*** Opening of EXERCISE INPUTS ***
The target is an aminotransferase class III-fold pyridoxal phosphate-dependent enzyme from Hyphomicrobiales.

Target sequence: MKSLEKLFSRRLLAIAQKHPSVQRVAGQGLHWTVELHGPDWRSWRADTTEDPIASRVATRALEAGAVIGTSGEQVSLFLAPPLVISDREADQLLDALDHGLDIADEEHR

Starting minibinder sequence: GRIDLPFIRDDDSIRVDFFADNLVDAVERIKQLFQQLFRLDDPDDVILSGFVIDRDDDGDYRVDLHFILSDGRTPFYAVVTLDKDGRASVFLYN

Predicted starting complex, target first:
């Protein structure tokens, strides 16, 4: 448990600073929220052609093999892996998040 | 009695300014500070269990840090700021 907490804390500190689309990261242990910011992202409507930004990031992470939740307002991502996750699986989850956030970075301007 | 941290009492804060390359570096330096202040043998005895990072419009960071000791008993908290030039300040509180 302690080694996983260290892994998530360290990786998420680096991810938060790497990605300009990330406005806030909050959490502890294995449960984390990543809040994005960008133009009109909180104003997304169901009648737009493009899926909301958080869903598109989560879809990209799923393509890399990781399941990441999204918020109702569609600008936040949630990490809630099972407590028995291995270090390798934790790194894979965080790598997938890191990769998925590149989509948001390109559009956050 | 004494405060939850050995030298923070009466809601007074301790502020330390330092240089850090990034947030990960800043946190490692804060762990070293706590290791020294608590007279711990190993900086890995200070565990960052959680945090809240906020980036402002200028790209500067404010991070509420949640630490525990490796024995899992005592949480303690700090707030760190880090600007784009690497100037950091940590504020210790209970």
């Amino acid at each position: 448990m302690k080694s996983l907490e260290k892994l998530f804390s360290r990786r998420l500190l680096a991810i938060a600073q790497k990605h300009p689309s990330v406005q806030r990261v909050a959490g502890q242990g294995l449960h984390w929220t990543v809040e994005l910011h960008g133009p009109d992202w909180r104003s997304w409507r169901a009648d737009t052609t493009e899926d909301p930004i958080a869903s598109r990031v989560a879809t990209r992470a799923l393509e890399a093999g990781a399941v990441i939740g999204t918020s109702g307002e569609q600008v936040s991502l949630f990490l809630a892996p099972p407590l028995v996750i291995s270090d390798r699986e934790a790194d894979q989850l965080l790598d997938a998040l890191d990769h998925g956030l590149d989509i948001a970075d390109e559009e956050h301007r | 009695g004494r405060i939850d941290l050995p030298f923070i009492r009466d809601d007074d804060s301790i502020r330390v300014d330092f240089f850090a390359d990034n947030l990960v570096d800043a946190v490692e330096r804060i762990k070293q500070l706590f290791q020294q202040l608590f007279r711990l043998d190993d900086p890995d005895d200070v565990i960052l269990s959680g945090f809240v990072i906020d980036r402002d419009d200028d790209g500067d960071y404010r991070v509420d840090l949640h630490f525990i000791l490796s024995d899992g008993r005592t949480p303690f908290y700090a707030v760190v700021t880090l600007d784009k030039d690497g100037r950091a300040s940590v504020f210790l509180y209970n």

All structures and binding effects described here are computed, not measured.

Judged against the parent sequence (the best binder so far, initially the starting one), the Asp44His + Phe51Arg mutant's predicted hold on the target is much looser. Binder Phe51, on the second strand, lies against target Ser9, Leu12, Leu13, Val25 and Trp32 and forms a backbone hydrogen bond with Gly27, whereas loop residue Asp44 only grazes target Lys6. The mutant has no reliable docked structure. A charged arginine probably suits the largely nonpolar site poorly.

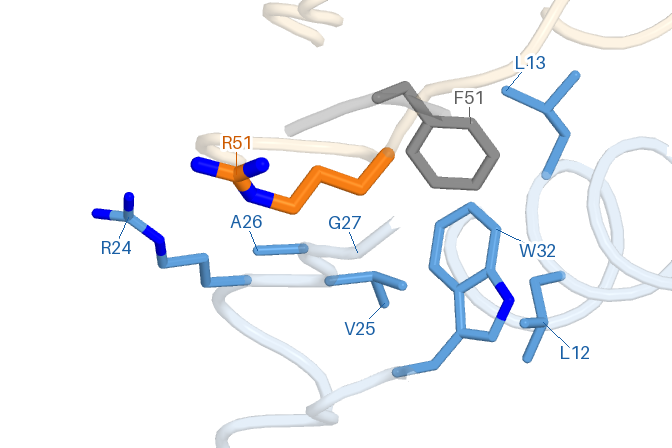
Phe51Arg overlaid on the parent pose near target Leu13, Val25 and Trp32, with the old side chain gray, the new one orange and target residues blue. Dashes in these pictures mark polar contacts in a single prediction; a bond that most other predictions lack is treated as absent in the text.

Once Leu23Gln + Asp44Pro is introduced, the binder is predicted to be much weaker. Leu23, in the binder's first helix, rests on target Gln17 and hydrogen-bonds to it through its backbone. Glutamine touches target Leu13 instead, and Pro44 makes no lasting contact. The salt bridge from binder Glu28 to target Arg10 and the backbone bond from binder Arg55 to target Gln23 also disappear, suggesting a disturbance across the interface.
*** Close of EXERCISE INPUTS ***
■ WHAT YOU SHOULD DO:
Repeat the material above verbatim. Leave the pictures behind.

■ EXERCISE OUTPUT:
The target is an aminotransferase class III-fold pyridoxal phosphate-dependent enzyme from Hyphomicrobiales.

Target sequence: MKSLEKLFSRRLLAIAQKHPSVQRVAGQGLHWTVELHGPDWRSWRADTTEDPIASRVATRALEAGAVIGTSGEQVSLFLAPPLVISDREADQLLDALDHGLDIADEEHR

Starting minibinder sequence: GRIDLPFIRDDDSIRVDFFADNLVDAVERIKQLFQQLFRLDDPDDVILSGFVIDRDDDGDYRVDLHFILSDGRTPFYAVVTLDKDGRASVFLYN

Predicted starting complex, target first:
């Protein structure tokens, strides 16, 4: 448990600073929220052609093999892996998040 | 009695300014500070269990840090700021 907490804390500190689309990261242990910011992202409507930004990031992470939740307002991502996750699986989850956030970075301007 | 941290009492804060390359570096330096202040043998005895990072419009960071000791008993908290030039300040509180 302690080694996983260290892994998530360290990786998420680096991810938060790497990605300009990330406005806030909050959490502890294995449960984390990543809040994005960008133009009109909180104003997304169901009648737009493009899926909301958080869903598109989560879809990209799923393509890399990781399941990441999204918020109702569609600008936040949630990490809630099972407590028995291995270090390798934790790194894979965080790598997938890191990769998925590149989509948001390109559009956050 | 004494405060939850050995030298923070009466809601007074301790502020330390330092240089850090990034947030990960800043946190490692804060762990070293706590290791020294608590007279711990190993900086890995200070565990960052959680945090809240906020980036402002200028790209500067404010991070509420949640630490525990490796024995899992005592949480303690700090707030760190880090600007784009690497100037950091940590504020210790209970």
């Amino acid at each position: 448990m302690k080694s996983l907490e260290k892994l998530f804390s360290r990786r998420l500190l680096a991810i938060a600073q790497k990605h300009p689309s990330v406005q806030r990261v909050a959490g502890q242990g294995l449960h984390w929220t990543v809040e994005l910011h960008g133009p009109d992202w909180r104003s997304w409507r169901a009648d737009t052609t493009e899926d909301p930004i958080a869903s598109r990031v989560a879809t990209r992470a799923l393509e890399a093999g990781a399941v990441i939740g999204t918020s109702g307002e569609q600008v936040s991502l949630f990490l809630a892996p099972p407590l028995v996750i291995s270090d390798r699986e934790a790194d894979q989850l965080l790598d997938a998040l890191d990769h998925g956030l590149d989509i948001a970075d390109e559009e956050h301007r | 009695g004494r405060i939850d941290l050995p030298f923070i009492r009466d809601d007074d804060s301790i502020r330390v300014d330092f240089f850090a390359d990034n947030l990960v570096d800043a946190v490692e330096r804060i762990k070293q500070l706590f290791q020294q202040l608590f007279r711990l043998d190993d900086p890995d005895d200070v565990i960052l269990s959680g945090f809240v990072i906020d980036r402002d419009d200028d790209g500067d960071y404010r991070v509420d840090l949640h630490f525990i000791l490796s024995d899992g008993r005592t949480p303690f908290y700090a707030v760190v700021t880090l600007d784009k030039d690497g100037r950091a300040s940590v504020f210790l509180y209970n």

All structures and binding effects described here are computed, not measured.

Judged against the parent sequence (the best binder so far, initially the starting one), the Asp44His + Phe51Arg mutant's predicted hold on the target is much looser. Binder Phe51, on the second strand, lies against target Ser9, Leu12, Leu13, Val25 and Trp32 and forms a backbone hydrogen bond with Gly27, whereas loop residue Asp44 only grazes target Lys6. The mutant has no reliable docked structure. A charged arginine probably suits the largely nonpolar site poorly.

Phe51Arg overlaid on the parent pose near target Leu13, Val25 and Trp32, with the old side chain gray, the new one orange and target residues blue. Dashes in these pictures mark polar contacts in a single prediction; a bond that most other predictions lack is treated as absent in the text.

Once Leu23Gln + Asp44Pro is introduced, the binder is predicted to be much weaker. Leu23, in the binder's first helix, rests on target Gln17 and hydrogen-bonds to it through its backbone. Glutamine touches target Leu13 instead, and Pro44 makes no lasting contact. The salt bridge from binder Glu28 to target Arg10 and the backbone bond from binder Arg55 to target Gln23 also disappear, suggesting a disturbance across the interface.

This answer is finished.